Yep. I have in front of me one Teensy 4.1 with 2 square 240x240 displays, one Teensy 4.1 with 2 round 240x240 displays, a Teensy 3.2 with 128x128 TFT displays and a Teensy 3.5 with 128x128 OLED displays. At the moment, since the 128x128 stuff usual the original special optimizations that only run on Teensy 3.x systems, the two 128x128 displays are frozen to use the original code. Unfortunately, the 128x128 TFT displays are rather ancient, and it is nearly hard to see them. But with your code, the 240x240 displays now have more options.
The two Teensy 4.1's are set up to have an audio shield (one has a prototype board with a parallel 14x2 set of headers for the audio shield since that Teensy just has normal male pins) while the other Teensy 4.1 has stacking headers, and I can mount the audio shield directly on it. Both boards have wiring to support I2C, neopixel level shifter, a momentary push button and 1-2 potentiometers.
Just change EYE_DURATION_MS in main.cpp. Alternatively, update the code at the top of loop() to call nextEye() whenever you like (on a button press for example).
Thanks. I figured it would be simple, I just hadn't delved into it yet. But with the long term goal of moving it to a library, you want there to be a way to easily alter this.
While I don't think neopixel (or sound) code belongs directly in a library like this, it should still play nicely and be easy to support these sorts of use cases. As my code currently stands, each [loop() call renders a single frame (i.e. updates a single eye on a single screen). Whether that's quick enough to also allow LEDs and audio to be kept updated from loop() I'm not sure. If it's not, maybe some sort of callback support could be added per scan line (i.e. 240 times per loop() call), or maybe LEDs and audio would need to be handled via interrupts instead?

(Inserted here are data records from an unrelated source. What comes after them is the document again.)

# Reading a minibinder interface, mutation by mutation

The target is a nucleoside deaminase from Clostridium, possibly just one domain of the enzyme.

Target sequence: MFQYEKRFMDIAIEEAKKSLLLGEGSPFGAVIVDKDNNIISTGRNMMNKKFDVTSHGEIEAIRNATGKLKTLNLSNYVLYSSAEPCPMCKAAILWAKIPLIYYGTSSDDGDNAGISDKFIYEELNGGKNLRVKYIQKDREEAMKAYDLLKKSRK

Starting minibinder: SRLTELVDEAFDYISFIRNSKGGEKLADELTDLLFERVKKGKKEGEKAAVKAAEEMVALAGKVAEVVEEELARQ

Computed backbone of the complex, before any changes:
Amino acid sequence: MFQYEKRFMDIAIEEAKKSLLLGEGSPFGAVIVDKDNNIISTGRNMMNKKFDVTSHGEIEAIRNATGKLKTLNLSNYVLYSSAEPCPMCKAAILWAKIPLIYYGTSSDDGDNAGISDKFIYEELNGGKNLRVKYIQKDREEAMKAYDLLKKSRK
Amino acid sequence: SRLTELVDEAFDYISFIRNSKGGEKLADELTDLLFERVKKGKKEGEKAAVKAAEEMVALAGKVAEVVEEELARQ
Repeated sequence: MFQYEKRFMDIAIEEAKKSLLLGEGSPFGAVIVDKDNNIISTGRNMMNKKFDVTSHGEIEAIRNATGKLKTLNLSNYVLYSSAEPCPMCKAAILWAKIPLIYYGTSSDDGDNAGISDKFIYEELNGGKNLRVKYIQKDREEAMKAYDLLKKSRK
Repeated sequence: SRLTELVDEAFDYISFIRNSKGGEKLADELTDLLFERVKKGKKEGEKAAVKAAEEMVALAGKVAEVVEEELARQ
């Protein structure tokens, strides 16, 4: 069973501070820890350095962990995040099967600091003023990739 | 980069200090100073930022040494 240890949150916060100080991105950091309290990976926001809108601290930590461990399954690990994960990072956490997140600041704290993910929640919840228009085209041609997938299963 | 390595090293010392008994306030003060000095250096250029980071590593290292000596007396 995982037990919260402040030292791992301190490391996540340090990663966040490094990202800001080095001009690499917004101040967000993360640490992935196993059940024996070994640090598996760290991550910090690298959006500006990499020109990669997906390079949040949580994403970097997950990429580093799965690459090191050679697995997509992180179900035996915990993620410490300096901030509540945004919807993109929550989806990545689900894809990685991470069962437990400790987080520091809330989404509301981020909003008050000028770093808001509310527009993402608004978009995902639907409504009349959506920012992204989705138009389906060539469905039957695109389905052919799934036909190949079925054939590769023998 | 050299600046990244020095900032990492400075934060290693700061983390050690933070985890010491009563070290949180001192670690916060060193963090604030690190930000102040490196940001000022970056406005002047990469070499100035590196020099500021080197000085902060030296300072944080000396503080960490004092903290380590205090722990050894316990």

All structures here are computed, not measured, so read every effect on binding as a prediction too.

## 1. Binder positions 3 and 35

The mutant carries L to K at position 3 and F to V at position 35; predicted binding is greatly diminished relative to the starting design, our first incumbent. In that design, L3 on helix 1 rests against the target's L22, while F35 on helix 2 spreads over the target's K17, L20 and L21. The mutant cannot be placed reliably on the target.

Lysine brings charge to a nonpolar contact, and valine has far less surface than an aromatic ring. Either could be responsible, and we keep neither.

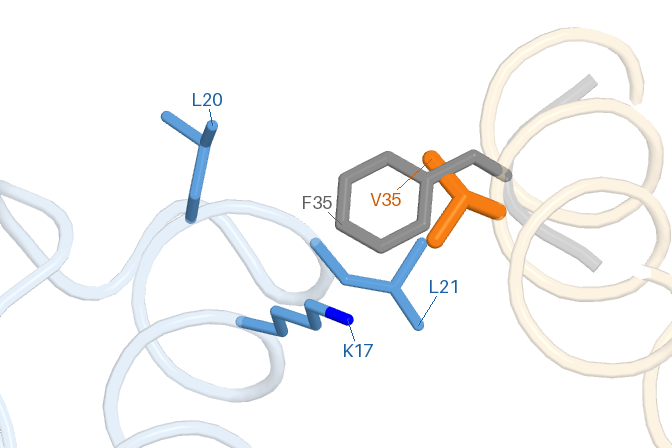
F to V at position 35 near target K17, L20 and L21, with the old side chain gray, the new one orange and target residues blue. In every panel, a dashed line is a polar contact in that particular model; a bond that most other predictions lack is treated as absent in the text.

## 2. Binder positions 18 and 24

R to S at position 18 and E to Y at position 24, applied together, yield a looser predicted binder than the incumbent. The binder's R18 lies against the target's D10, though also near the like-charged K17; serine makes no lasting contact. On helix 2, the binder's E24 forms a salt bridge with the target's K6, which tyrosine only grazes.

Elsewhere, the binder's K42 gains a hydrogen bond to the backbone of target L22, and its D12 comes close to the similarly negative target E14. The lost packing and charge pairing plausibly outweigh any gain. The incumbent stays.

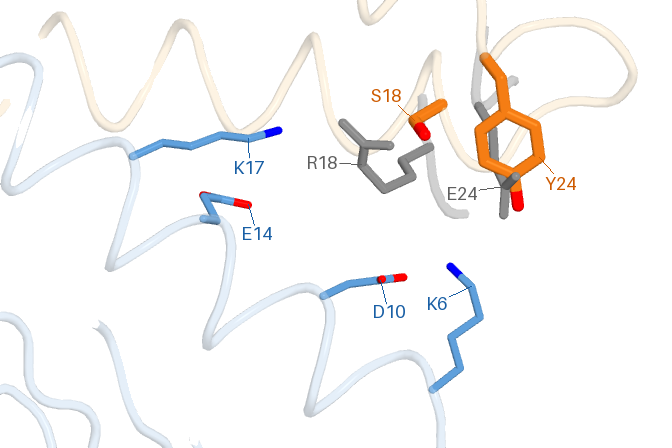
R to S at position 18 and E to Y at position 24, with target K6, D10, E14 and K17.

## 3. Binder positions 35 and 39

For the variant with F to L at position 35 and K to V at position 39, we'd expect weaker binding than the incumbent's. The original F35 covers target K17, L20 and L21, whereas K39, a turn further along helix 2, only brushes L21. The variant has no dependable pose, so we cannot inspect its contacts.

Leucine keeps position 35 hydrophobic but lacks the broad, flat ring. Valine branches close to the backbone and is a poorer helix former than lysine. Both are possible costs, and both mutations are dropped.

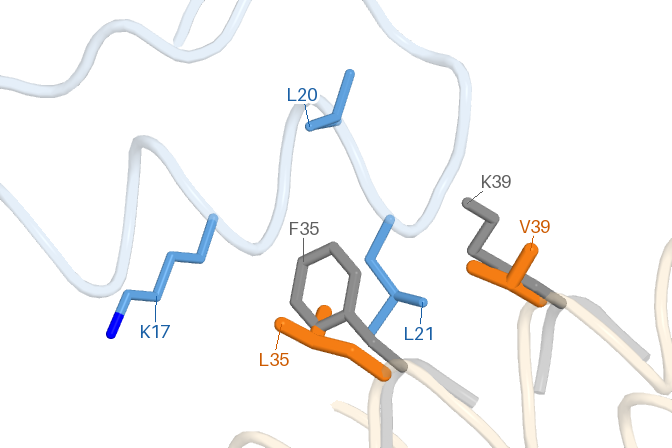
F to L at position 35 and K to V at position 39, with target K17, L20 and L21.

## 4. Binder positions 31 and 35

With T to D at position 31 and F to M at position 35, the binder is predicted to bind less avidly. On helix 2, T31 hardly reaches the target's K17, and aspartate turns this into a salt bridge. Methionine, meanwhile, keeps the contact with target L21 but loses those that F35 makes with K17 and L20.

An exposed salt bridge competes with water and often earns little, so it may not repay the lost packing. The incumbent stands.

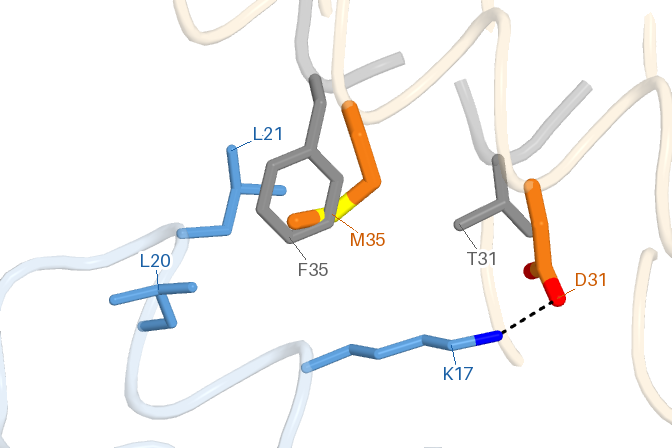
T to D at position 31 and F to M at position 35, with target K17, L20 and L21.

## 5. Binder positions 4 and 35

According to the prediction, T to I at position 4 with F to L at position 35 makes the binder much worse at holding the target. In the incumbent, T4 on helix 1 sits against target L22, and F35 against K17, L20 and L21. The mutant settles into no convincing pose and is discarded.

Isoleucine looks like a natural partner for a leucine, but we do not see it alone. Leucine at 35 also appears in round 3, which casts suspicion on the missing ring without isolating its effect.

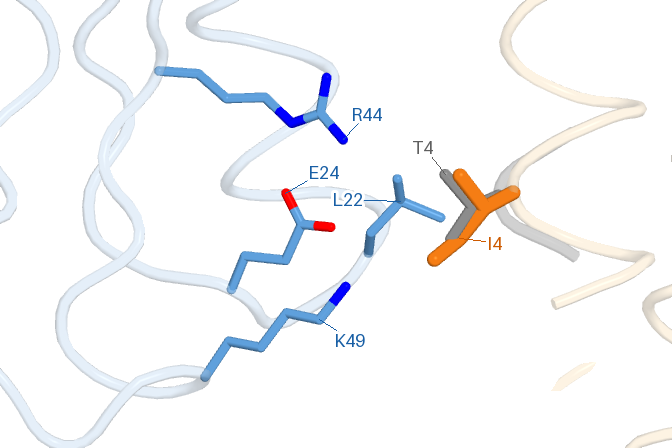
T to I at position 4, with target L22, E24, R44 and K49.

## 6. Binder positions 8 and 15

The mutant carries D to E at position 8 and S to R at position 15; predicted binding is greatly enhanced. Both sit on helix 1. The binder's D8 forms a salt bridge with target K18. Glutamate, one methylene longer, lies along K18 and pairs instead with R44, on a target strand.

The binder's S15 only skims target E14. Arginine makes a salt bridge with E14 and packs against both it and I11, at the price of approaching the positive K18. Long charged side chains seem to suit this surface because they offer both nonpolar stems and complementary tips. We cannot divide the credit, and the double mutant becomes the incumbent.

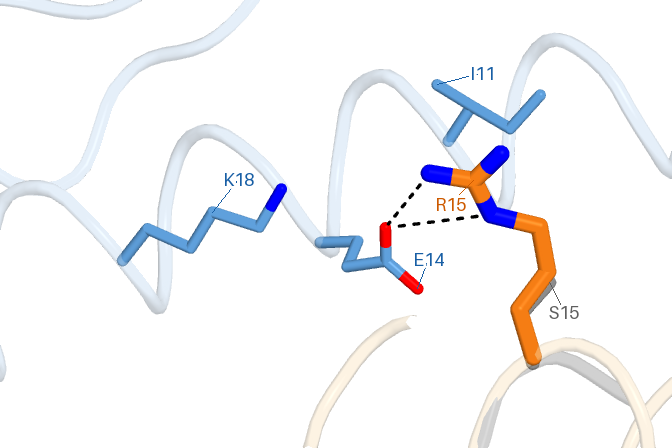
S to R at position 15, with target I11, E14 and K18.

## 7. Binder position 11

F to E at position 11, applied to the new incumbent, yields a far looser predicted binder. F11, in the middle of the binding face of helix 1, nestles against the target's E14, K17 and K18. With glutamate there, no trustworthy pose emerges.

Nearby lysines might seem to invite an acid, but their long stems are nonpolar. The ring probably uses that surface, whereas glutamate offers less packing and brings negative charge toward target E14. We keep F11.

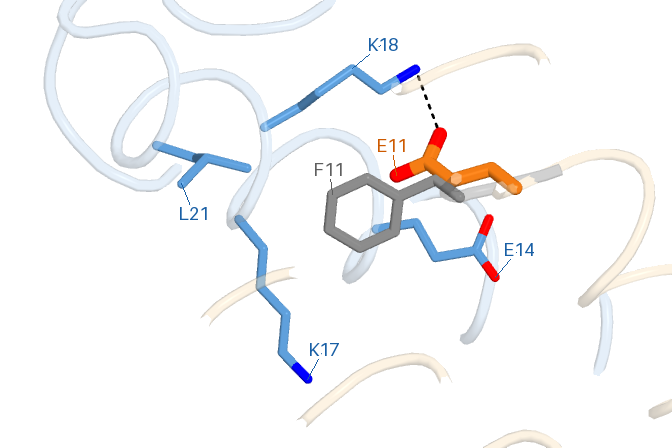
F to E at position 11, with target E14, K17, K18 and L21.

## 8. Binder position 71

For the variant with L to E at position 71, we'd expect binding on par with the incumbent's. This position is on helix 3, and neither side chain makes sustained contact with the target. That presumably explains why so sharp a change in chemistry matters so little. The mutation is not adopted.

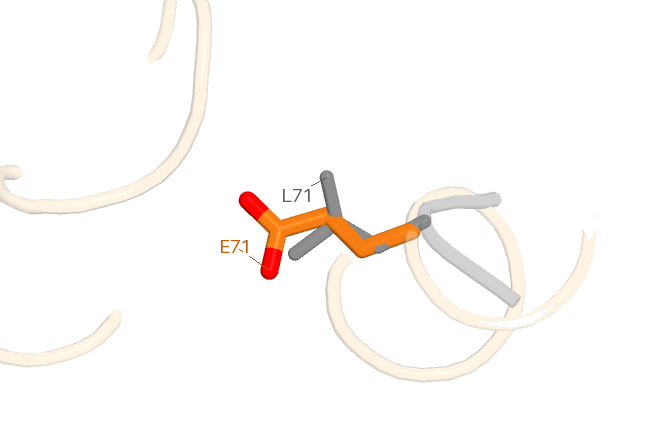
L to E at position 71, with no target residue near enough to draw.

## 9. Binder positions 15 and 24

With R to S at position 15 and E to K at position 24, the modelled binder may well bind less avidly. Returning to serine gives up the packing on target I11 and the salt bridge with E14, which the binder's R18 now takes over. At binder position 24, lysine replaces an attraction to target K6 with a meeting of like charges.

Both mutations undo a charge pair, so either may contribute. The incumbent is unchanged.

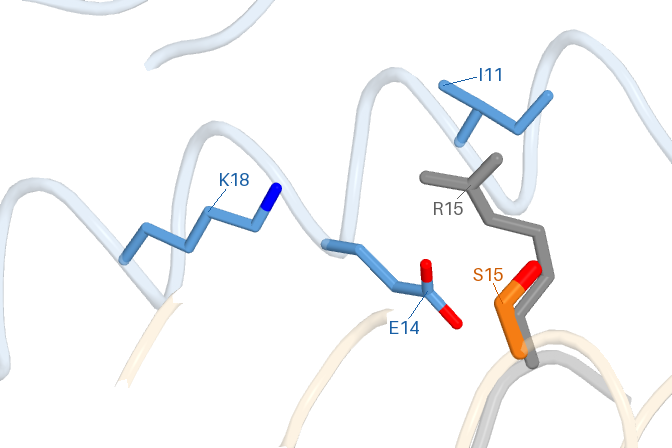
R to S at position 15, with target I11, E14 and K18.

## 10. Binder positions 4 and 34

I agree, neither neopixel or sound stuff goes in these files. The issue that I have with the current code is the
loop function won't return until an entire eye cycle is done. And so if you add a second loop function to do the neopixels, and the main loop function calls the eyes loop function and then neopixel loop function, you will see one sequence of the neopixel be drawn, and then it will pause while the next eye cycle is done. Similarly for playing sound, it can't start the new sound until the eye cycle is done.
Now there are two ways to 'solve' this. The way the current Adafruit code does it, there is a user function called from the display code at times. Another way is to re-organize the display code so it just does the stuff in smaller pieces and then returns. While I tend to prefer the second method, the first method is simpler.

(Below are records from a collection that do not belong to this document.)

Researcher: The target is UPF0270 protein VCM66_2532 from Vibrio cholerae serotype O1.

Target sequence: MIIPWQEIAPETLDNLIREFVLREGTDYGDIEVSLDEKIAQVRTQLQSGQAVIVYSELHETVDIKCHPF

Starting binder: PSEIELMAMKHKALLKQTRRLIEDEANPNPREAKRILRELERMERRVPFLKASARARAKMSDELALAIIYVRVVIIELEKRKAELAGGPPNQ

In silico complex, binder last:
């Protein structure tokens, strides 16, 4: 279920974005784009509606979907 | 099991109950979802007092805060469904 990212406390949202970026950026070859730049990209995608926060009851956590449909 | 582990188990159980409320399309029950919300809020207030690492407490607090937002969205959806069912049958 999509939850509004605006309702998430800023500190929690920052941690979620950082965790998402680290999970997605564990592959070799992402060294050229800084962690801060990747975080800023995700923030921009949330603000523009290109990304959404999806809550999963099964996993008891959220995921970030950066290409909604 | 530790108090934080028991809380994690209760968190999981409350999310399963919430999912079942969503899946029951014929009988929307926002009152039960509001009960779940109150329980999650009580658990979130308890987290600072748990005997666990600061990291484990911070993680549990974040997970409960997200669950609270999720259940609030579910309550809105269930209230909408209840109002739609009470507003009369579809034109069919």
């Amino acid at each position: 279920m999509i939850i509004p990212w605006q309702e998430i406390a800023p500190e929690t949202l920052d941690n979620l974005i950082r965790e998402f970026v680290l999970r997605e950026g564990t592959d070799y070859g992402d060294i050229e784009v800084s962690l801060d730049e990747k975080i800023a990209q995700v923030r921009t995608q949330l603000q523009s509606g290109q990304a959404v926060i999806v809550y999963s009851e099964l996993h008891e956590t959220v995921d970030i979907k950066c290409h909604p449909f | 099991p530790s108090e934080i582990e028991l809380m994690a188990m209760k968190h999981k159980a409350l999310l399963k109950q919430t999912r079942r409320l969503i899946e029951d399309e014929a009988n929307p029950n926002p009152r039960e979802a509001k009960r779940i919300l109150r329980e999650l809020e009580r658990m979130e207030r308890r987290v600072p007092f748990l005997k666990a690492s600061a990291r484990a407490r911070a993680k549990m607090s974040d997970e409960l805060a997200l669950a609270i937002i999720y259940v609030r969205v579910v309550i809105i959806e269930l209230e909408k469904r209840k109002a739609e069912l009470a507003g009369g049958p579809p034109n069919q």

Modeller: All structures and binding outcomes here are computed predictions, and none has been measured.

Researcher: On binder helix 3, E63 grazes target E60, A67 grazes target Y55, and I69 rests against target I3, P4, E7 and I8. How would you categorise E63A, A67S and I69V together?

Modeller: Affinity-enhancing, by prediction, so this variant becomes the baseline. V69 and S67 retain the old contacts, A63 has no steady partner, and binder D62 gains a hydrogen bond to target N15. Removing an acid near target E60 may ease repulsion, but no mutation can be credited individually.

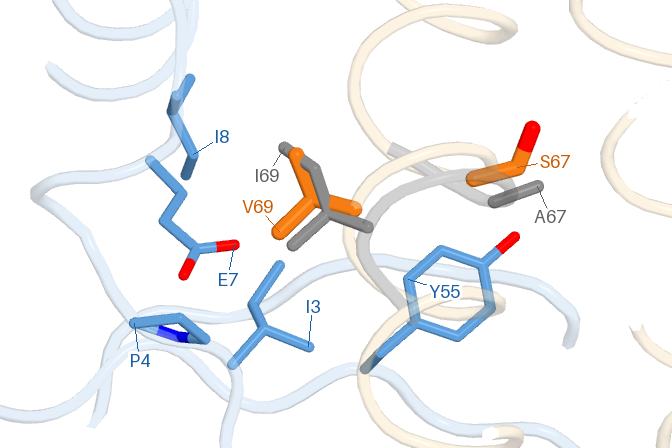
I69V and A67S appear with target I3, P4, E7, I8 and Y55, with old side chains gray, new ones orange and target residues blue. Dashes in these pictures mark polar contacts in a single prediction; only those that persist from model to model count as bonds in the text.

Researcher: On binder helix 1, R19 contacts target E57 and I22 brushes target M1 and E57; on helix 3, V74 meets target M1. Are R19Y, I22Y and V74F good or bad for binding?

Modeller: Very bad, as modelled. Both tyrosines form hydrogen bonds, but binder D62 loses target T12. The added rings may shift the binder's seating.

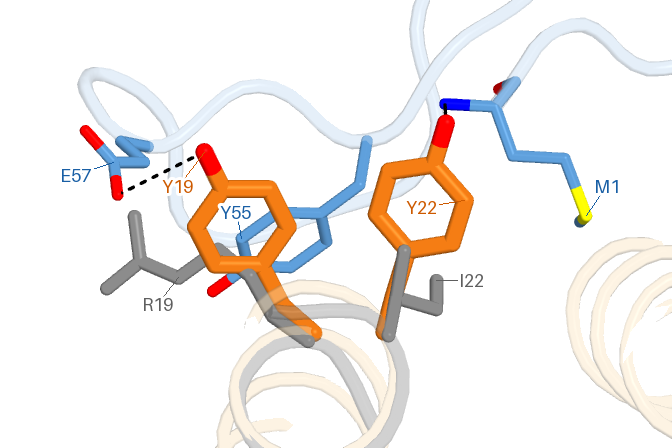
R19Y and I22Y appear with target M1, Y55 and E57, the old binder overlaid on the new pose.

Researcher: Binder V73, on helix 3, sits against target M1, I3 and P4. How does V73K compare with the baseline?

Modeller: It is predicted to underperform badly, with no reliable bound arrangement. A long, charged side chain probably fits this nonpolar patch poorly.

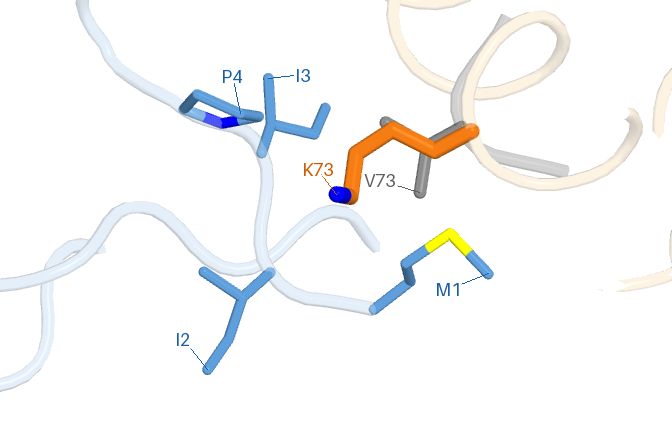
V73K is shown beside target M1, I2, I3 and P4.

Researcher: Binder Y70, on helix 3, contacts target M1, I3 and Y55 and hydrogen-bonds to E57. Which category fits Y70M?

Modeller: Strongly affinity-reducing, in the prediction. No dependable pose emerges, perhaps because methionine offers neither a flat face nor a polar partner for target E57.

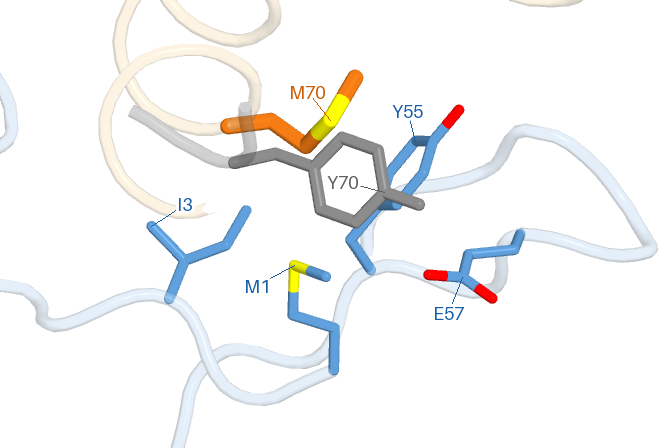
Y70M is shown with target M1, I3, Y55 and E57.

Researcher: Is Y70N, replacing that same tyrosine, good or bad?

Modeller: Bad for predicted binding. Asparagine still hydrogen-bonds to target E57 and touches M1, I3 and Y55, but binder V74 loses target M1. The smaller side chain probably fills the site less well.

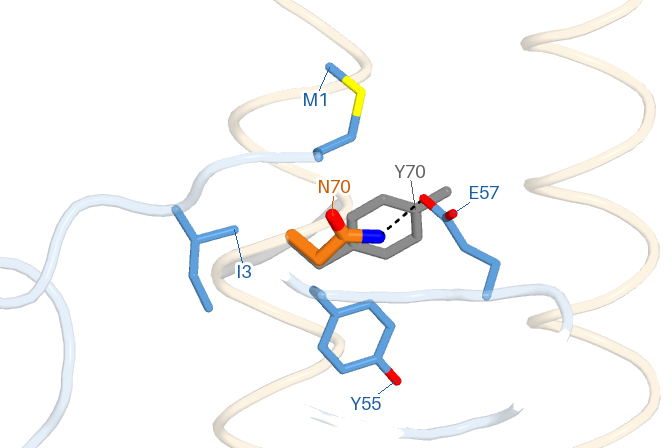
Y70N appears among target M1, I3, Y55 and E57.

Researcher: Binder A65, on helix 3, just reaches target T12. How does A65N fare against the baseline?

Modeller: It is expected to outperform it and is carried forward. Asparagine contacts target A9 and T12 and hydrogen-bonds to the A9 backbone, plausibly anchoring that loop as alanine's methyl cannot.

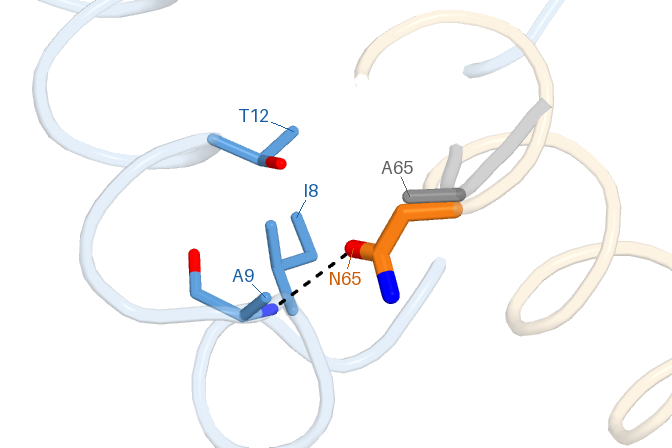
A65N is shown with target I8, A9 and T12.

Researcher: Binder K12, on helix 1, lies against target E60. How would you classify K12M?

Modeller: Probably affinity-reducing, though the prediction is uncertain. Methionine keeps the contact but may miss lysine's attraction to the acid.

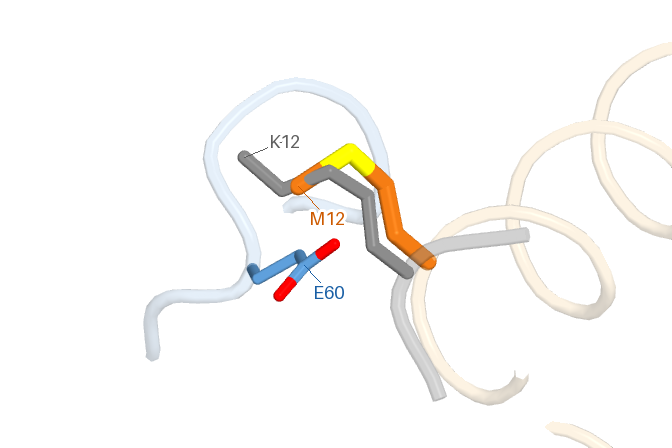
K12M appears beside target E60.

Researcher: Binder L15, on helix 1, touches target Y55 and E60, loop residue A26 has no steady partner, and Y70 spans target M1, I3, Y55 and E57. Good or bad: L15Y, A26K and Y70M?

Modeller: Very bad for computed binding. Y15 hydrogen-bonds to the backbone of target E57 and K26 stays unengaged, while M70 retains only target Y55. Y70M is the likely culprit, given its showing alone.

For FPS just uncomment the #define SHOW_FPS in Display.h. I had a bunch of other data being displayed at one point too but took it out. Drawing text yourself is currently a bit messy; you'd have to keep hold of your DisplayDefinition object and call left.display->drawText(100, 150, ...). This shouldn't be too hard for me to improve.
Note, in my stuff, I just print the FPS stuff to the USB serial monitor. I don't actually paint the screen (though I once did that).
Yes I want to get this working nicely with sound, though no sure baking in audio playback + SD support is the right way to go. I'd rather a more general solution that allowed arbitrary sound code to get the CPU cycles it needed (rather than e.g. just baking in .wav playback support).